[Recorded data]
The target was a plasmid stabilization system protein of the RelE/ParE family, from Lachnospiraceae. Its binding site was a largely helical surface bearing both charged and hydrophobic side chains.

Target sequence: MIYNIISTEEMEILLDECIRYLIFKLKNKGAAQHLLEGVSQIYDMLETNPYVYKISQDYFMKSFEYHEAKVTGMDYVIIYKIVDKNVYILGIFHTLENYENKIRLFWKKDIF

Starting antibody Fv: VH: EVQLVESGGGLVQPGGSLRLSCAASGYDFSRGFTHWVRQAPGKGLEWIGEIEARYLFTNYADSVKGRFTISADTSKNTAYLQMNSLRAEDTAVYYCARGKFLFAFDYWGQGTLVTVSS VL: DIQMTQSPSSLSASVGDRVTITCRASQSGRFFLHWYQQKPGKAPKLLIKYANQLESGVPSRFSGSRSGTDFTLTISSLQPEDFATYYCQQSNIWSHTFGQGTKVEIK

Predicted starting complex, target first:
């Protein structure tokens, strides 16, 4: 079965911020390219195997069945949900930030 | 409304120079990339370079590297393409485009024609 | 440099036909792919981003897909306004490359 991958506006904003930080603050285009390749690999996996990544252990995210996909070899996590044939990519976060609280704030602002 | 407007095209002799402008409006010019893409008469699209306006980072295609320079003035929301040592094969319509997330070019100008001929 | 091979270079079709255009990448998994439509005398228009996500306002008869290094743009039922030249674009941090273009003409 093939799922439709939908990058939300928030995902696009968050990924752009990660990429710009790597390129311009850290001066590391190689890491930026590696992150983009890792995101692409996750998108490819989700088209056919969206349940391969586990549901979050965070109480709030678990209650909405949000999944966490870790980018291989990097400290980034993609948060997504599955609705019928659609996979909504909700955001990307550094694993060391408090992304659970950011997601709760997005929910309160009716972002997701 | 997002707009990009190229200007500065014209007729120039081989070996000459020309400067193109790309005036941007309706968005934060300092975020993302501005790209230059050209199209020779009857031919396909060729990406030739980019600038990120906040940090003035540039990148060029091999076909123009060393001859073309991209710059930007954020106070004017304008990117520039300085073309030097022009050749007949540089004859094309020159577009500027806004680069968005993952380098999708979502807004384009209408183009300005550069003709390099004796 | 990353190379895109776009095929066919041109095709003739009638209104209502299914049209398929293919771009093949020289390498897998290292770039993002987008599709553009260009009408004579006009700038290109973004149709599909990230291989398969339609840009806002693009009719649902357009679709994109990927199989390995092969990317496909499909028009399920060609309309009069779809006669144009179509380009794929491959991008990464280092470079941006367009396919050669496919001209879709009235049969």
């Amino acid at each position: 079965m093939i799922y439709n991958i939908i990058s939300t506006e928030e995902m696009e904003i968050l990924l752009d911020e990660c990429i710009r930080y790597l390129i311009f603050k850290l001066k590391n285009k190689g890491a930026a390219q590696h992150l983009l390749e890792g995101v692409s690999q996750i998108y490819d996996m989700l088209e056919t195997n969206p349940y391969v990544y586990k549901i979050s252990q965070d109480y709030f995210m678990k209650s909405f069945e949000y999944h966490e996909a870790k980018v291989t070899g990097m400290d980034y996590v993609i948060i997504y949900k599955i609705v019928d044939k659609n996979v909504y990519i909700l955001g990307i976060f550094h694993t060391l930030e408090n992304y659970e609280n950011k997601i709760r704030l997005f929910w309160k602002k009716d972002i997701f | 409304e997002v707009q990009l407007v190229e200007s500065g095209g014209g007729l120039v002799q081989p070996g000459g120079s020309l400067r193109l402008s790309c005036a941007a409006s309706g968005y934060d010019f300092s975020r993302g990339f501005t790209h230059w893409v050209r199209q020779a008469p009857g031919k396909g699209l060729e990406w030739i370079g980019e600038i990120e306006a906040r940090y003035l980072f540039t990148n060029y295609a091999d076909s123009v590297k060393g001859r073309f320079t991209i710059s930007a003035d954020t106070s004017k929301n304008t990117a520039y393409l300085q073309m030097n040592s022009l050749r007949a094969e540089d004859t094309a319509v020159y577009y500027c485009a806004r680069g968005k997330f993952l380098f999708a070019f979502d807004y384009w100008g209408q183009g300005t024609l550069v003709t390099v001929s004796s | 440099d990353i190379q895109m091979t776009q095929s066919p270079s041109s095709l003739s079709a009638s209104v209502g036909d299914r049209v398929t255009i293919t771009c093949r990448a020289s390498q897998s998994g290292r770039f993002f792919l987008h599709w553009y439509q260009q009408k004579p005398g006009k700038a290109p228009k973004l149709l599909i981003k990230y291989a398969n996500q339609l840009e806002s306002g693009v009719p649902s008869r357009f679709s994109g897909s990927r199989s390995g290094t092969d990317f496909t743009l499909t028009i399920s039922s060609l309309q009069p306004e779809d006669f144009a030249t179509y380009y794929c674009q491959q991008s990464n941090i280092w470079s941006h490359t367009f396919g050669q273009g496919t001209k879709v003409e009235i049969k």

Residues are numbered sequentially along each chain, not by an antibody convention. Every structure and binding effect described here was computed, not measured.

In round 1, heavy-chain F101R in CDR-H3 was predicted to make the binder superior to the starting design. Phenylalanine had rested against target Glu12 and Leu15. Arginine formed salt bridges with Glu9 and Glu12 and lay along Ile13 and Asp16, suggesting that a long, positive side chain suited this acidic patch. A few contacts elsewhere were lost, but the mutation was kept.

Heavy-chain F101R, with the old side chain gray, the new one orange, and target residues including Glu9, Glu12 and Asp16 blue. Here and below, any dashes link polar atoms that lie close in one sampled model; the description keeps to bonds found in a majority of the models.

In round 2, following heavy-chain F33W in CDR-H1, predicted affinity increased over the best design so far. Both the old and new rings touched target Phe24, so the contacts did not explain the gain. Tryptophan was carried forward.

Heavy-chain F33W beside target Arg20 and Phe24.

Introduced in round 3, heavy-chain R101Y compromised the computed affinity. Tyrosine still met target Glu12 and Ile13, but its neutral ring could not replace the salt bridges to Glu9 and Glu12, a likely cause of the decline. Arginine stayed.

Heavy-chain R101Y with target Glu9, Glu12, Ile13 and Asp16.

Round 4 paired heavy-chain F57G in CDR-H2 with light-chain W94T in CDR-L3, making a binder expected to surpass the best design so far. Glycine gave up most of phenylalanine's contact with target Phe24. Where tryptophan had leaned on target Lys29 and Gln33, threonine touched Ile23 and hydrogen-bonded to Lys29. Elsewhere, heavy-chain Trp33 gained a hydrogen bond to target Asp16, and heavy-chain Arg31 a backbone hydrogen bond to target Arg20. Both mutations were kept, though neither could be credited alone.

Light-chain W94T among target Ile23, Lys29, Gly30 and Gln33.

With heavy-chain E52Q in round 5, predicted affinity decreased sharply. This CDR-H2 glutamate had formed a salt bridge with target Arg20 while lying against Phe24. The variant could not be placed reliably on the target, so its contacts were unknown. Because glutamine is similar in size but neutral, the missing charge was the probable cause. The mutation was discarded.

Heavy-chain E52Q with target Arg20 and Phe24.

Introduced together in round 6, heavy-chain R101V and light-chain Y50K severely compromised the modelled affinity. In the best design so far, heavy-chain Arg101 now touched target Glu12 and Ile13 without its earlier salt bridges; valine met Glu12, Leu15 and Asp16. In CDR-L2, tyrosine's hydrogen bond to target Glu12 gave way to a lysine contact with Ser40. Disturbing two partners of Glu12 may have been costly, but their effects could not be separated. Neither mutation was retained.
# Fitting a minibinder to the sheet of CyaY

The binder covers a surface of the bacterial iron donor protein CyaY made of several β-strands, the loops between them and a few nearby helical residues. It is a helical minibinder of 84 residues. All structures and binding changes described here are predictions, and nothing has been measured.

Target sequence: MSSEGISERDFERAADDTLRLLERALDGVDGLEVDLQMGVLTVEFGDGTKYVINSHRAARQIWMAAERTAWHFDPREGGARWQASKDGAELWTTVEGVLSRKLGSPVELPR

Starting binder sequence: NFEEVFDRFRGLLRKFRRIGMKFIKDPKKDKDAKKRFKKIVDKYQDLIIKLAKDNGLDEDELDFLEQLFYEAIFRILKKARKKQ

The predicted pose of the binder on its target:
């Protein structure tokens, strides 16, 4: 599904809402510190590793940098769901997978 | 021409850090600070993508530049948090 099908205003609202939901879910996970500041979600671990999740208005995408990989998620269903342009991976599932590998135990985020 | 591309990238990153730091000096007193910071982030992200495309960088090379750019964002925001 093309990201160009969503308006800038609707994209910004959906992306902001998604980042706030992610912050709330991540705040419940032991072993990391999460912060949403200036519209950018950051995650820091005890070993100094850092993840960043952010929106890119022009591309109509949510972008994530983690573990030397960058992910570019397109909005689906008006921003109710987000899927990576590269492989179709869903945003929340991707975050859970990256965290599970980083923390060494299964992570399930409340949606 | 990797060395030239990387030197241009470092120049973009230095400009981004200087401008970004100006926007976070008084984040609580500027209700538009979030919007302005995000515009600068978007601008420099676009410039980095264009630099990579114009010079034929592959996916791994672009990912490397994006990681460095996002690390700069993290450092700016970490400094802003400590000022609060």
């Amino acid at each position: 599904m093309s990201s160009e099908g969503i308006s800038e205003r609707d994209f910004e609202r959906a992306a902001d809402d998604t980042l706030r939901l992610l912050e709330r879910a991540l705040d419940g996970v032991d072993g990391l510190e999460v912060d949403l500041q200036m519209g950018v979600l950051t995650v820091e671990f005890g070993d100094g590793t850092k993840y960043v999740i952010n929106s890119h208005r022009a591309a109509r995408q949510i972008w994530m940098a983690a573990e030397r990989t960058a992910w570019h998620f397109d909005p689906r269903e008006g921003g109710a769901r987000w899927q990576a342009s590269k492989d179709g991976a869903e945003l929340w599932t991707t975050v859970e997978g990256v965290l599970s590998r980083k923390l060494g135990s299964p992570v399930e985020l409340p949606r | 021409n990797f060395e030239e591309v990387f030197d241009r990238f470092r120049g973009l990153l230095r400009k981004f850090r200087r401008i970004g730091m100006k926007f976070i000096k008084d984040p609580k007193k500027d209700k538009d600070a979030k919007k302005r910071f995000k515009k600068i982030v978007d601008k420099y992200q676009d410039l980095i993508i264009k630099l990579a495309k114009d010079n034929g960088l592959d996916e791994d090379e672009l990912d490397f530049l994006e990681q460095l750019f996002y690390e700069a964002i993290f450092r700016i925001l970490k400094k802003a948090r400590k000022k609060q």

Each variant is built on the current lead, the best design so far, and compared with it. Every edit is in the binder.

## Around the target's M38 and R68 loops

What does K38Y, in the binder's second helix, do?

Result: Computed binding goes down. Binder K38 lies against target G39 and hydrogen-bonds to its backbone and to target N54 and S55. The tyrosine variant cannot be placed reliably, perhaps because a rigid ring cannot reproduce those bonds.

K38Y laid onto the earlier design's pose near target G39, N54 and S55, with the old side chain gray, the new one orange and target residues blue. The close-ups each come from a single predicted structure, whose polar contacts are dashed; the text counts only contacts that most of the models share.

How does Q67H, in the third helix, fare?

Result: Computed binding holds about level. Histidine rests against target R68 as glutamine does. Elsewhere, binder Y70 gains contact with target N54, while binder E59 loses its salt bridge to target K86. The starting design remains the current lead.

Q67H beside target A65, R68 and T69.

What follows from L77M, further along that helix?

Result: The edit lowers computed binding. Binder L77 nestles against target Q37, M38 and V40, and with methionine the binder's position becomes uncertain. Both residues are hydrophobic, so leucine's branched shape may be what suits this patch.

#### Task details
Return a copy of each line in the entries that carries the string "helix".

#### Response to this exercise
What does K38Y, in the binder's second helix, do?
How does Q67H, in the third helix, fare?
What follows from L77M, further along that helix?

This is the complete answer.